Semester Two (Spring 2013)

Semester One (Autumn 2013)

  • 27 September 2013 A fast Jacobi-type SVD for the graphics processors
    Vedran Novaković (University of Zagreb)

    3.00 pm - Frank Adams Room 1, Alan Turing Building
    Abstract (click to view)

    Singular value decomposition presents a challenge for the graphics processors and similar massively parallel architectures. We present a hierarchically blocked Jacobi SVD algorithm, for both a single and the multiple GPUs. Unlike common hybrid approaches, our algorithm needs a CPU for the controlling purposes only. The algorithm is noticeably faster than Magma's DGESVD on a Tesla C2070 GPU, while retaining the high relative accuracy. In this talk we shall discuss the key components of the algorithm: the blocking structure that reflects the levels of GPU's memory hierarchy, and some new parallel pivoting strategies. The algorithm, in principle, scales to an arbitrary number of GPU nodes, by adding the appropriate blocking levels. The scalability is demonstrated by more than twofold speedup on a Tesla S2050 system with four GPUs.

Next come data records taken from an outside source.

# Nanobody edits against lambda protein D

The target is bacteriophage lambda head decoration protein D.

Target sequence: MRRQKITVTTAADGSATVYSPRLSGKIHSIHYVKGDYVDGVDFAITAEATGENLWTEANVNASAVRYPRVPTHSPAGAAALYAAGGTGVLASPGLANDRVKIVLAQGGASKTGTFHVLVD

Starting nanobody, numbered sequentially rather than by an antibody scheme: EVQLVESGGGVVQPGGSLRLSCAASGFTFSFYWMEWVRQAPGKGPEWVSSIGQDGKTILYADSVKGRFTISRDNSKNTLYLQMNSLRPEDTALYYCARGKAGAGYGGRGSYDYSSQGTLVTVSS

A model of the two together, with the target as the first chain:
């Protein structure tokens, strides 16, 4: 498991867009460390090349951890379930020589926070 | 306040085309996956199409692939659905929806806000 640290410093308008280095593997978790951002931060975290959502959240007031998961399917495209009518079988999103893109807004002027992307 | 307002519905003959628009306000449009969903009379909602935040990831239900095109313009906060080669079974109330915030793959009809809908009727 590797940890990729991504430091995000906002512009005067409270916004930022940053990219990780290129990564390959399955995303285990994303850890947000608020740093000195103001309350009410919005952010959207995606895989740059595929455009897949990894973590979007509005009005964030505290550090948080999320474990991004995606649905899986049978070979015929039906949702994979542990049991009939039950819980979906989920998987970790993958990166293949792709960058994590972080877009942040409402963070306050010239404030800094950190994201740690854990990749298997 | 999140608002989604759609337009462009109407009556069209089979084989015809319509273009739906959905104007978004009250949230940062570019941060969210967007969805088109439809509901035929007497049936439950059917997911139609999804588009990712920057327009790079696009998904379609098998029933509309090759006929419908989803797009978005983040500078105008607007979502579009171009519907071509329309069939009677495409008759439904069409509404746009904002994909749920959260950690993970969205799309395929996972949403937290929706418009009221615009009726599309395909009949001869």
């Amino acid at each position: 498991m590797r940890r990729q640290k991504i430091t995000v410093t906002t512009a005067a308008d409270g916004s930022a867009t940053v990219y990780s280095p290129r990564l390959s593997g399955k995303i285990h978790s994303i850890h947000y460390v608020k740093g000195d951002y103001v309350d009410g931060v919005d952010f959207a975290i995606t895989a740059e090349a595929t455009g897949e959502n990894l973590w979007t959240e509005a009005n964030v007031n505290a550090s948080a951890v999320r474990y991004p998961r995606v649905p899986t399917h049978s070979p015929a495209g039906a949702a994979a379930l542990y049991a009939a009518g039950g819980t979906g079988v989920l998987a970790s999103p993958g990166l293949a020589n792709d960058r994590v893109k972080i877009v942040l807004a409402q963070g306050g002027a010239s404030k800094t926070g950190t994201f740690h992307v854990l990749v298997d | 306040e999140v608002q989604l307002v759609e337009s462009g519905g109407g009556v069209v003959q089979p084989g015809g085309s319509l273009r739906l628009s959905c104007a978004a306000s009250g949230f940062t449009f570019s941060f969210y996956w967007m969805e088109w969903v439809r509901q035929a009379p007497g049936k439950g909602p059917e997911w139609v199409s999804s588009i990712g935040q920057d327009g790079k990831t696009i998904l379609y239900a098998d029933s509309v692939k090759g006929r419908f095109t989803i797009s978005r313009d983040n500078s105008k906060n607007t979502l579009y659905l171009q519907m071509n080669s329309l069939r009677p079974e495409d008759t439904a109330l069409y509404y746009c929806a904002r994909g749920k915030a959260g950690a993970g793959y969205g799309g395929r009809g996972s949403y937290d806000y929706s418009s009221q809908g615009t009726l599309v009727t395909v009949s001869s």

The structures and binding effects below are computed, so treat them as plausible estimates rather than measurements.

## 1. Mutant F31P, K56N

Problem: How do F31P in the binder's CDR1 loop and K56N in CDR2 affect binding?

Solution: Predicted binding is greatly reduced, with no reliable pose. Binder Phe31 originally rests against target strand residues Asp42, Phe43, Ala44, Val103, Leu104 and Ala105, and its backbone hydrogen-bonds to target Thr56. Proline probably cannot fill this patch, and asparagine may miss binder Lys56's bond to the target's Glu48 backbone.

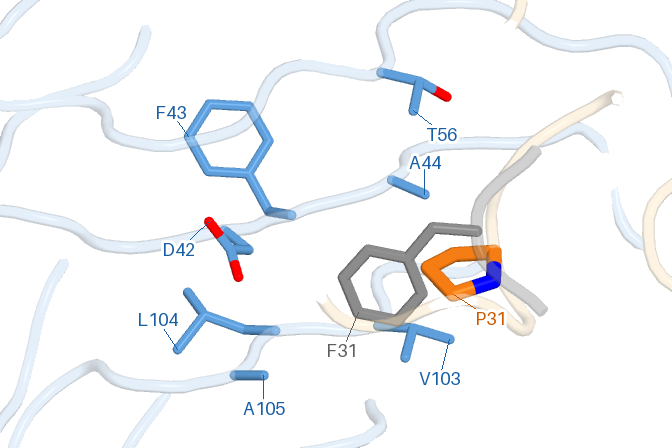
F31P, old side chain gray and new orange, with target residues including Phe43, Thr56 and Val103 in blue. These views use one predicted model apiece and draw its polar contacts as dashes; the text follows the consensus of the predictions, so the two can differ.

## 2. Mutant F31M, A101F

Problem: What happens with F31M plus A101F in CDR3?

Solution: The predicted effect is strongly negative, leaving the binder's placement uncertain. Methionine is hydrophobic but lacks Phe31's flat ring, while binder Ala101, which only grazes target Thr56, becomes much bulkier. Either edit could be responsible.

  • 11 October 2013 Phase Transitions in Convex Geometry and Optimization
    Dennis Amelunxen (The University of Manchester)

    3.00 pm - Frank Adams Room 1, Alan Turing Building
    Abstract (click to view)

    Convex optimization provides a powerful approach to solving a wide range of problems under structural assumptions on the solutions. Examples include solving linear inverse problems or separating signals with mutually incoherent structures. A curious phenomenon arises when studying such problems; as the underlying parameters in the optimization program shift, the convex relaxation can change quickly from success to failure. We reduce the analysis of these phase transitions to a summary parameter, the statistical dimension, associated to the problem. We prove a new concentration of measure phenomenon for some integral geometric invariants, and deduce from this the existence of phase transitions for a wide range of problems; the phase transition being located at the statistical dimension. We furthermore calculate the statistical dimension in concrete problems of interest, and use it to relate previously existing - but seemingly unrelated - approaches to compressed sensing by Donoho and Rudelson & Vershynin. (joint work with Martin Lotz, Michael B. McCoy, Joel A. Tropp)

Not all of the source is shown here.